We want to identify the vertex and the axis of symmetry of the graph of given quadratic function. Note that the function is already expressed in vertex form where $a,$ $h,$ and $k$ are either positive or negative numbers. $\begin{gathered} y=3\big(x-2\big)^2+5 \end{gathered}$ It is important to note that we do not need to graph the parabola to identify the desired information.
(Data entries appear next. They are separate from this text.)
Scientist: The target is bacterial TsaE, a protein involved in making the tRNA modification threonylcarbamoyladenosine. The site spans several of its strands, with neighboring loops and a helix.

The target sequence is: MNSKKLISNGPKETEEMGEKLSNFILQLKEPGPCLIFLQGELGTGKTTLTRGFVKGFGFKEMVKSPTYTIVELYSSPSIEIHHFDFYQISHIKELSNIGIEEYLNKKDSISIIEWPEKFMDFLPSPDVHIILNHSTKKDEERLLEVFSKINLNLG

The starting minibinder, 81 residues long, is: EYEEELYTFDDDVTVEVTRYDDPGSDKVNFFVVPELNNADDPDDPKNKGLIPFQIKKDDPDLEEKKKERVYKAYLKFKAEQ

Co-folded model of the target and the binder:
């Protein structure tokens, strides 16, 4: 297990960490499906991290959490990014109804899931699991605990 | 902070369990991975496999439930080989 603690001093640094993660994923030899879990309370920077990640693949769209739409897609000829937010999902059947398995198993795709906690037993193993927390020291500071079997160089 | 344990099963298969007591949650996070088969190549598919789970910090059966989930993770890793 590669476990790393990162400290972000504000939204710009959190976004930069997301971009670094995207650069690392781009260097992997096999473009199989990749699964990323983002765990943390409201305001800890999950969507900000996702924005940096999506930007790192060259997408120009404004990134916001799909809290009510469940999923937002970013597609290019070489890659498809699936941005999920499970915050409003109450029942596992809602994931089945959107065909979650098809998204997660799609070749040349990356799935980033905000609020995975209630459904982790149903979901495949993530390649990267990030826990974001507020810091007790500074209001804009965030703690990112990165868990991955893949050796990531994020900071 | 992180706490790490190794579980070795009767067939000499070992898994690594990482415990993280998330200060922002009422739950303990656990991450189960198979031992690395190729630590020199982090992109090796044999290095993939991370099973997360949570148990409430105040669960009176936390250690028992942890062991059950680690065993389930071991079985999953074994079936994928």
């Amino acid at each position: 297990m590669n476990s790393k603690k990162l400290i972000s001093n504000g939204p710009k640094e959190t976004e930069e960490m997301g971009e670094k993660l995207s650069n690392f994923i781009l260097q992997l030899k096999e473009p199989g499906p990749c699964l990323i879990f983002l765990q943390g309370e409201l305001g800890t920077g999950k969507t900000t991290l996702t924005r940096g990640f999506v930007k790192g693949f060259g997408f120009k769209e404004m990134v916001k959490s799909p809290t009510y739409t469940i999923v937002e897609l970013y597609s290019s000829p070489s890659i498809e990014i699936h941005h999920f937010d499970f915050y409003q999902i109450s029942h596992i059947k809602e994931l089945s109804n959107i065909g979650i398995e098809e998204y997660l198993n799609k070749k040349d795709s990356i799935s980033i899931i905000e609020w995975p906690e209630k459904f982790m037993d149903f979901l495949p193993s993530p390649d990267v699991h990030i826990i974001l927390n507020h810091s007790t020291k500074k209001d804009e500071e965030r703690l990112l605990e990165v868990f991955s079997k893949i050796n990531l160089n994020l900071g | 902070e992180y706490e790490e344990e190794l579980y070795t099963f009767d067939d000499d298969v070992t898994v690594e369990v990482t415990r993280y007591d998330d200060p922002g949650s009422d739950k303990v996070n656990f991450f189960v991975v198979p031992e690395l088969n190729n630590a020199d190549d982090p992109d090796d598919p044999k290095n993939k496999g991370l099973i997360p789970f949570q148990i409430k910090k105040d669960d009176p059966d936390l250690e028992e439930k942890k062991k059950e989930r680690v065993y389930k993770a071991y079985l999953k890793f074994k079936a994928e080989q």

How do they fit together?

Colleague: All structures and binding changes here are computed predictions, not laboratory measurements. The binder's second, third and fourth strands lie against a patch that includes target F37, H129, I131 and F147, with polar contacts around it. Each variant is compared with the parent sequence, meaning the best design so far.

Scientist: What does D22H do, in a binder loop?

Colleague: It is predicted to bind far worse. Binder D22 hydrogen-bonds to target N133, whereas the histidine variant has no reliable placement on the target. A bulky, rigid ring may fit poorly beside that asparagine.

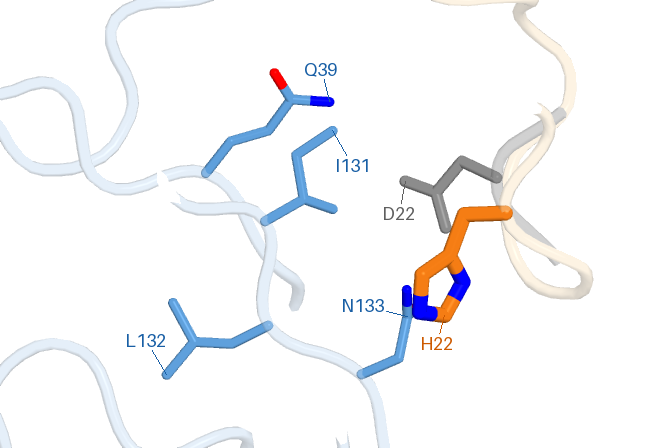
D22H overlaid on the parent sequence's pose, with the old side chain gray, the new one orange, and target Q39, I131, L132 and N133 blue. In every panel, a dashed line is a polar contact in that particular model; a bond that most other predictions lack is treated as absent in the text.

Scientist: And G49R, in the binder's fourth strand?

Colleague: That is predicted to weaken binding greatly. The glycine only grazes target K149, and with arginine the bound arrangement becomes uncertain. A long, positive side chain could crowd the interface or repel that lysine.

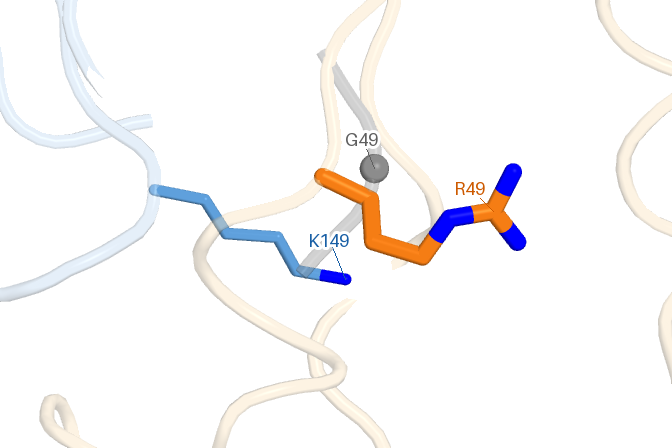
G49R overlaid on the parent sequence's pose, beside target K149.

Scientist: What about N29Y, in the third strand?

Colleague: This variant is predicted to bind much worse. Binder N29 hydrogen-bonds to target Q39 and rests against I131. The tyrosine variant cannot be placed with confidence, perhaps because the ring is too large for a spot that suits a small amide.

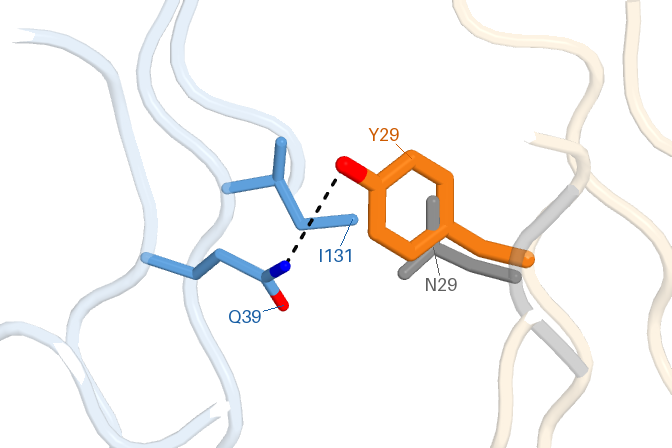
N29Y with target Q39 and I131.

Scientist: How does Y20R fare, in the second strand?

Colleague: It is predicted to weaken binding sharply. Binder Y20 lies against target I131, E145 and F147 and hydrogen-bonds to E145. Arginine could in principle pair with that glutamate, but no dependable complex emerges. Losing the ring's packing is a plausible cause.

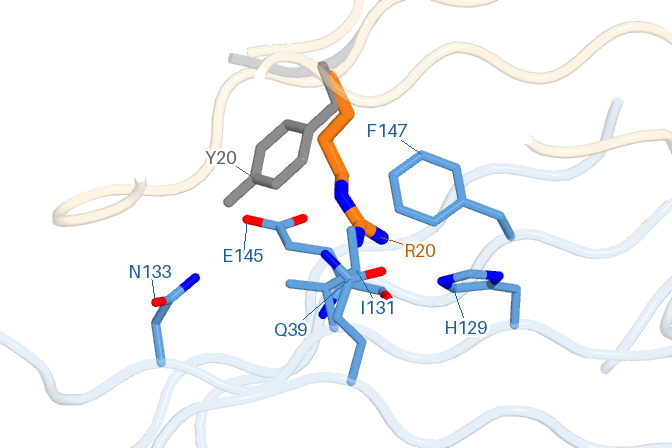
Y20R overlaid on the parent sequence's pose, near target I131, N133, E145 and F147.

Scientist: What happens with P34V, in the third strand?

Let's compare the general formula for the vertex form with our equation. \begin{aligned} \textbf{General formula: }y=&\ {\color{#FF0000}{a}}(x-{\color{#0000FF}{h}})^2 +\textcolor{magenta}{k} \\ \textbf{Equation: }y=&\ {\color{#FF0000}{3}}\big(x-{\color{#0000FF}{2}}\big)^2+\textcolor{magenta}{5} \end{aligned} We can see that ${\color{#FF0000}{a}}={\color{#FF0000}{3}},$ ${\color{#0000FF}{h}}={\color{#0000FF}{2}},$ and $\textcolor{magenta}{k}=\textcolor{magenta}{5}.$

### Vertex

The vertex of a quadratic function written in vertex form is the point $({\color{#0000FF}{h}},\textcolor{magenta}{k}).$ For this exercise, we have ${\color{#0000FF}{h}}={\color{#0000FF}{2}}$ and $\textcolor{magenta}{k}=\textcolor{magenta}{5}.$ Therefore, the vertex of the given equation is $({\color{#0000FF}{2}},\textcolor{magenta}{5}).$

### Axis of Symmetry

The axis of symmetry of a quadratic function written in vertex form is the vertical line with equation $x={\color{#0000FF}{h}}.$ As we have already noticed, for our function, this is ${\color{#0000FF}{h}}={\color{#0000FF}{2}}.$ Thus, the axis of symmetry is the line $x={\color{#0000FF}{2}}.$